In a last attempt to avoid these writers’ accursed influence, I had decided to use a recently invented technique of not writing, but rather tape-recording. At least, Joyce and Proust had not known it, and certainly not Kafka. I felt somehow close
to the latter, perhaps because our names began with K.
Most of the student writers of novels, as if fulfilling a promise, described the places where they had been born: the cities, villages, mountains, steppes, fjords, tundra or canyons. Nostalgia for these places was for some accompanied by a kind of superciliousness towards Moscow, the treacherous beauty who tried to employ her charms to estrange them from their birthplaces.
I was not a part of this clan, especially because I was sure that the girls of Moscow, though not those of the cloddish Soviet Union, were the sweetest in the world, an opinion I thought would never change.
So I was not a Moscow-sceptic but, without knowing why, I unexpectedly obeyed a call in the blood, remembered something that I was sure I’d forgotten forever: the city of my birth.
So you forgot me? But you remember me now I’m useful?

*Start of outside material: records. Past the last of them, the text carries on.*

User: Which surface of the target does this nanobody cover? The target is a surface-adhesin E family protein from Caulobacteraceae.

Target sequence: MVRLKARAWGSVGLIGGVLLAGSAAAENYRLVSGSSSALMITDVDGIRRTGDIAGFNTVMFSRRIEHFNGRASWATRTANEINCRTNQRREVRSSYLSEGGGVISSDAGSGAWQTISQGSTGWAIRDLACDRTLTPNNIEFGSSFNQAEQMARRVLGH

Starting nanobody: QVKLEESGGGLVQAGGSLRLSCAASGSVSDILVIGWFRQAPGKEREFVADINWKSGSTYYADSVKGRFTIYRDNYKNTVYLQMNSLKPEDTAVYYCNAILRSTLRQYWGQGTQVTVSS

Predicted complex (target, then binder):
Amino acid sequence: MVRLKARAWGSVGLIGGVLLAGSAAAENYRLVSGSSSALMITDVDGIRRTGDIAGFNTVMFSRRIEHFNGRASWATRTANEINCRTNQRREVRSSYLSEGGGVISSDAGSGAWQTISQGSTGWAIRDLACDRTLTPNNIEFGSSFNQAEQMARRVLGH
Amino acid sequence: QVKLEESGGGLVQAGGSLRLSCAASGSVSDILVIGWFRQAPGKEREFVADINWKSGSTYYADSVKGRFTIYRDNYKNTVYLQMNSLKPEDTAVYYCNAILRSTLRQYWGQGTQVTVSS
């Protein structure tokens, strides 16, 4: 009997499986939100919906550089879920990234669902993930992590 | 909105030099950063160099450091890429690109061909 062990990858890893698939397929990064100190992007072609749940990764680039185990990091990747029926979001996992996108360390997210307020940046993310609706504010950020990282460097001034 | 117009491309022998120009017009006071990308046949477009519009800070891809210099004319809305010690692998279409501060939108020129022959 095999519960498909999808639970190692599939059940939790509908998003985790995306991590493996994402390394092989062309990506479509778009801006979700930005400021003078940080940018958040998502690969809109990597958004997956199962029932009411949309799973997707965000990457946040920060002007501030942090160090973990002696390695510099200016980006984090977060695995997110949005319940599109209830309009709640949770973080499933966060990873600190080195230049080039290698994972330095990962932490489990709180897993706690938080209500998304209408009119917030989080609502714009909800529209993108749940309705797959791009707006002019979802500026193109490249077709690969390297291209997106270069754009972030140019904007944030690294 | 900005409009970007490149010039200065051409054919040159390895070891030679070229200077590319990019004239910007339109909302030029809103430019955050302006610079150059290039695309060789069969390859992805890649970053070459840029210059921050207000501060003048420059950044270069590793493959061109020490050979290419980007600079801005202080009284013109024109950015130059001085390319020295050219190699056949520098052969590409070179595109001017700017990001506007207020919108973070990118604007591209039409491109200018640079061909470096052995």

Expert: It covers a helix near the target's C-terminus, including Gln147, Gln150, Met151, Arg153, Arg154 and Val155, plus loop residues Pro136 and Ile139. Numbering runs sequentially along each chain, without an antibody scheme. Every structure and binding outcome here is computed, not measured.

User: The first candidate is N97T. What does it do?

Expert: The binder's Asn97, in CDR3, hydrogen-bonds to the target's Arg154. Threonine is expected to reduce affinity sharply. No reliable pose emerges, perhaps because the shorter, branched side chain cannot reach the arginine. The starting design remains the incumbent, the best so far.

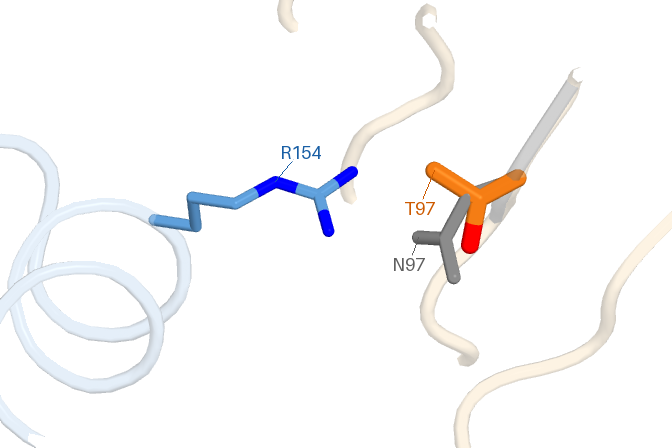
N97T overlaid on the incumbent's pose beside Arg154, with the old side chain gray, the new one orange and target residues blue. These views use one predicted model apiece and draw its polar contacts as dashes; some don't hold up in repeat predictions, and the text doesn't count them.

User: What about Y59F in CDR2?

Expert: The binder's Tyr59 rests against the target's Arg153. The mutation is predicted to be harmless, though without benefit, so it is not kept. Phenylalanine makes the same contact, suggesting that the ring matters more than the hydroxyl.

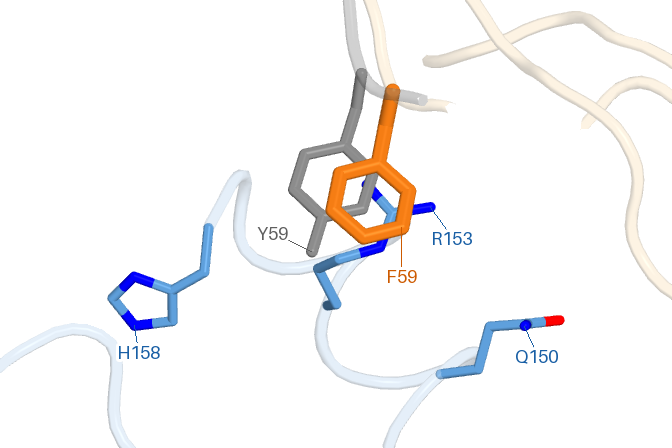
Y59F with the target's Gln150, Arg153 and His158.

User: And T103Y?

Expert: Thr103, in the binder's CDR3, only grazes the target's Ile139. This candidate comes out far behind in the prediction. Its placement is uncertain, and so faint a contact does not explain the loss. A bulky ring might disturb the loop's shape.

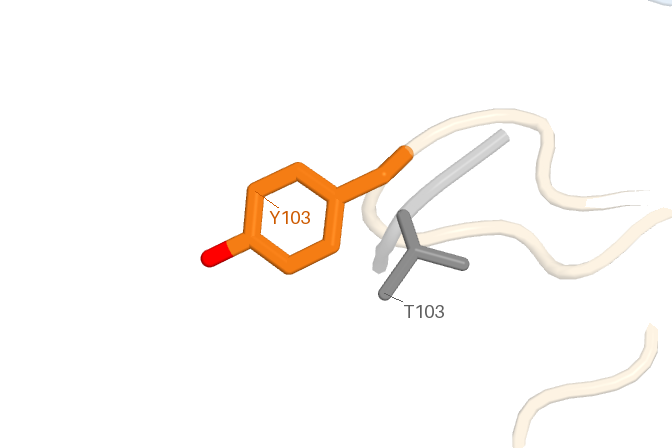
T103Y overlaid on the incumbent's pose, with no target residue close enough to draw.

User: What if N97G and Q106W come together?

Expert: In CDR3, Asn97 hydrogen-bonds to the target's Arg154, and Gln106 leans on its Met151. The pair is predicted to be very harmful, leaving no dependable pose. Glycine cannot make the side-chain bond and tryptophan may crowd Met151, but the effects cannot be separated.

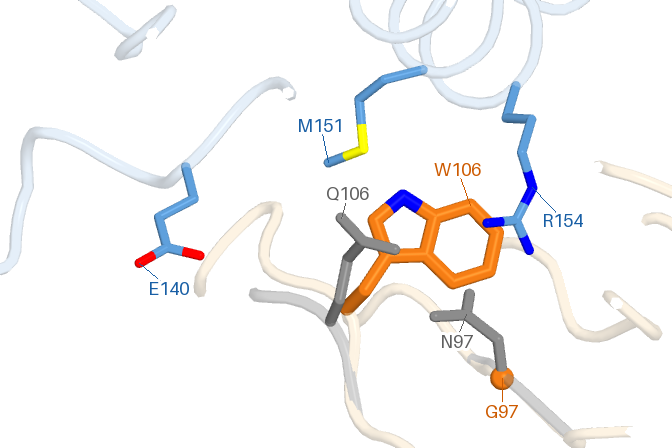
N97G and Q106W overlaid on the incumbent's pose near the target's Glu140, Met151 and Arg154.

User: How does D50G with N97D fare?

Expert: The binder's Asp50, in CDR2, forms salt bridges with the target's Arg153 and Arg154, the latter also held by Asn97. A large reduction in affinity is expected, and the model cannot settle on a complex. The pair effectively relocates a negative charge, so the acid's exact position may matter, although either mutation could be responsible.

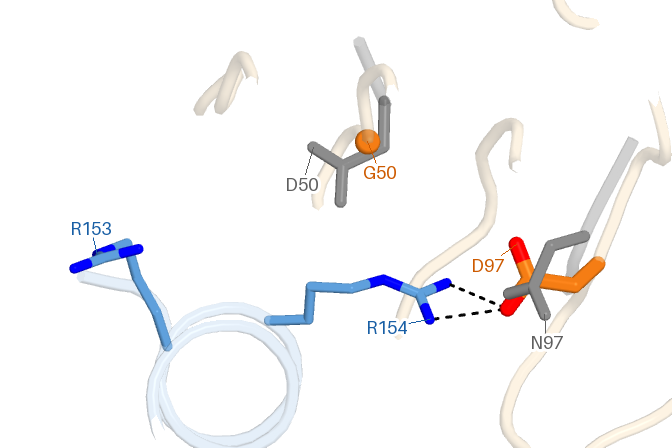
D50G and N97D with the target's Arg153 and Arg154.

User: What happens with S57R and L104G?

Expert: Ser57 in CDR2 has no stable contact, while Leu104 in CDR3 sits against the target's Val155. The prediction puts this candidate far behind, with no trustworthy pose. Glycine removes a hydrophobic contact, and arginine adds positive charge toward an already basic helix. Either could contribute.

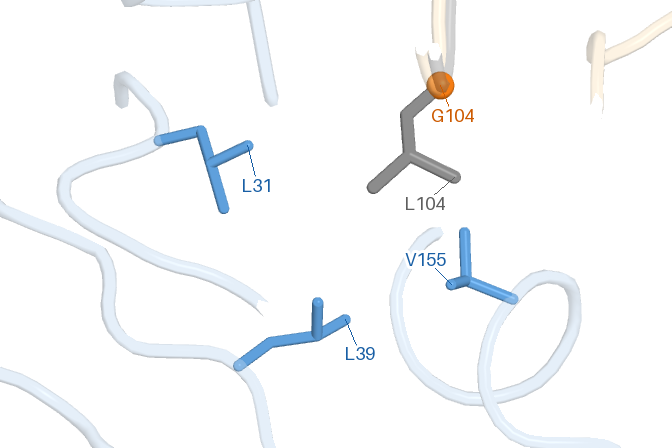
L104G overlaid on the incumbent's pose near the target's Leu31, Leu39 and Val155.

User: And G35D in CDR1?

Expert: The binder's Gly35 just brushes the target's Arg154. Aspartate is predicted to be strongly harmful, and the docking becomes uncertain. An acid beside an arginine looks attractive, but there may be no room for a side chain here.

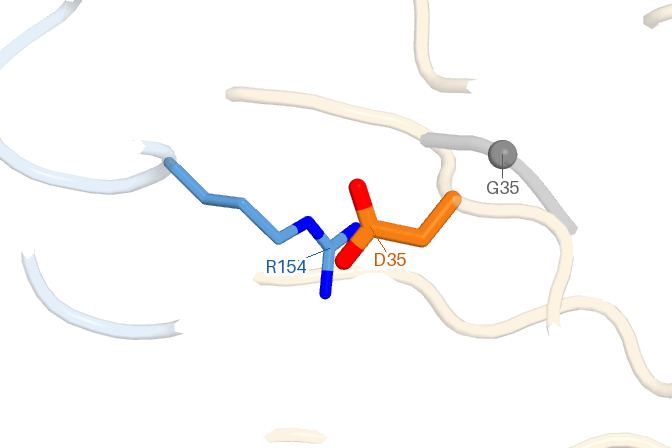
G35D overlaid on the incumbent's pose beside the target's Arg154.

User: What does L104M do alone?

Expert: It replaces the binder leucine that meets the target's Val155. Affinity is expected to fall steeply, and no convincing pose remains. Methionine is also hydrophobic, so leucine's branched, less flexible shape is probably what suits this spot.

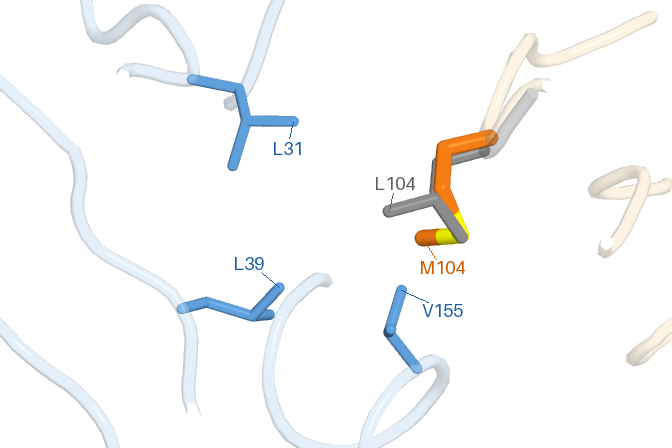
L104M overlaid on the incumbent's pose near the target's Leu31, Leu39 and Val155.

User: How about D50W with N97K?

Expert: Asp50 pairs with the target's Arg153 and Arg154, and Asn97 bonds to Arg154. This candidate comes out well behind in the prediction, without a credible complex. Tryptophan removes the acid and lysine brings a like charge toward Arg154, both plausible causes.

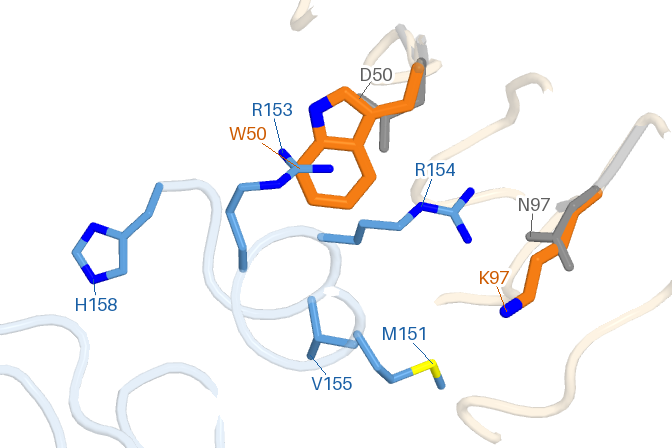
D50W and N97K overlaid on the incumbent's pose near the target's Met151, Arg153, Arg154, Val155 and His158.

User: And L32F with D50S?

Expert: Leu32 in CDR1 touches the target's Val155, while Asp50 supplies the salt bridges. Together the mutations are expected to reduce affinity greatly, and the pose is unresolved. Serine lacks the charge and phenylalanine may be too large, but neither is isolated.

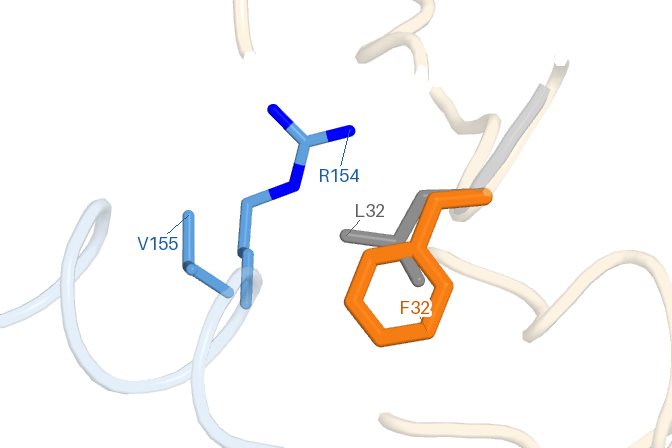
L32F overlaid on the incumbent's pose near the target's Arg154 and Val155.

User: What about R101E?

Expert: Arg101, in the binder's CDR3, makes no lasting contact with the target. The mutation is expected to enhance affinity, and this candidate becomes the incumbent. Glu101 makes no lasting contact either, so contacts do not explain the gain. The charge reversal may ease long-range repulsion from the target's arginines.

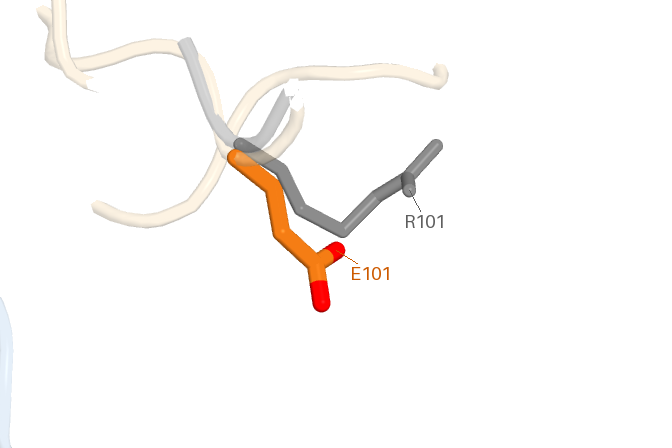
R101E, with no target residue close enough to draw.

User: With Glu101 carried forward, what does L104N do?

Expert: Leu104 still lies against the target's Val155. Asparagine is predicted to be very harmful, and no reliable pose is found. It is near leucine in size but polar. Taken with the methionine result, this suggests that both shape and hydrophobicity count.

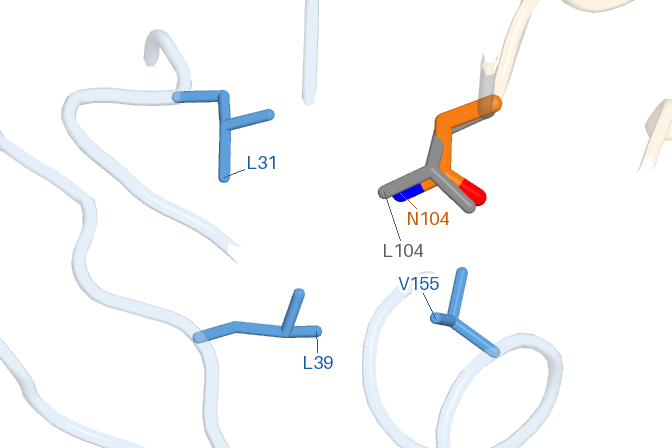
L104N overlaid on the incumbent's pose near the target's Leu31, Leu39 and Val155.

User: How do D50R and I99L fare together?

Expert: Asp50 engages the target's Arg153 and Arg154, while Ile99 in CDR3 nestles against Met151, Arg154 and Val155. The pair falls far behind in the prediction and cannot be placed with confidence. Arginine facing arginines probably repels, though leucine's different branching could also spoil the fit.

I was sure that I had no need of this city, and neither our professors nor dogma forced us to write about our home towns. This urge had no connection with the merits of these places, but with the recesses of our souls.
If I dared try to explain the inexplicable, I would say that if this city appeared to me grim and reproachful, like the ghost of a murdered king, this wasn’t its fault but mine. Just as it wasn’t to blame for its reputation for producing two kinds of people: the famous and the crazy.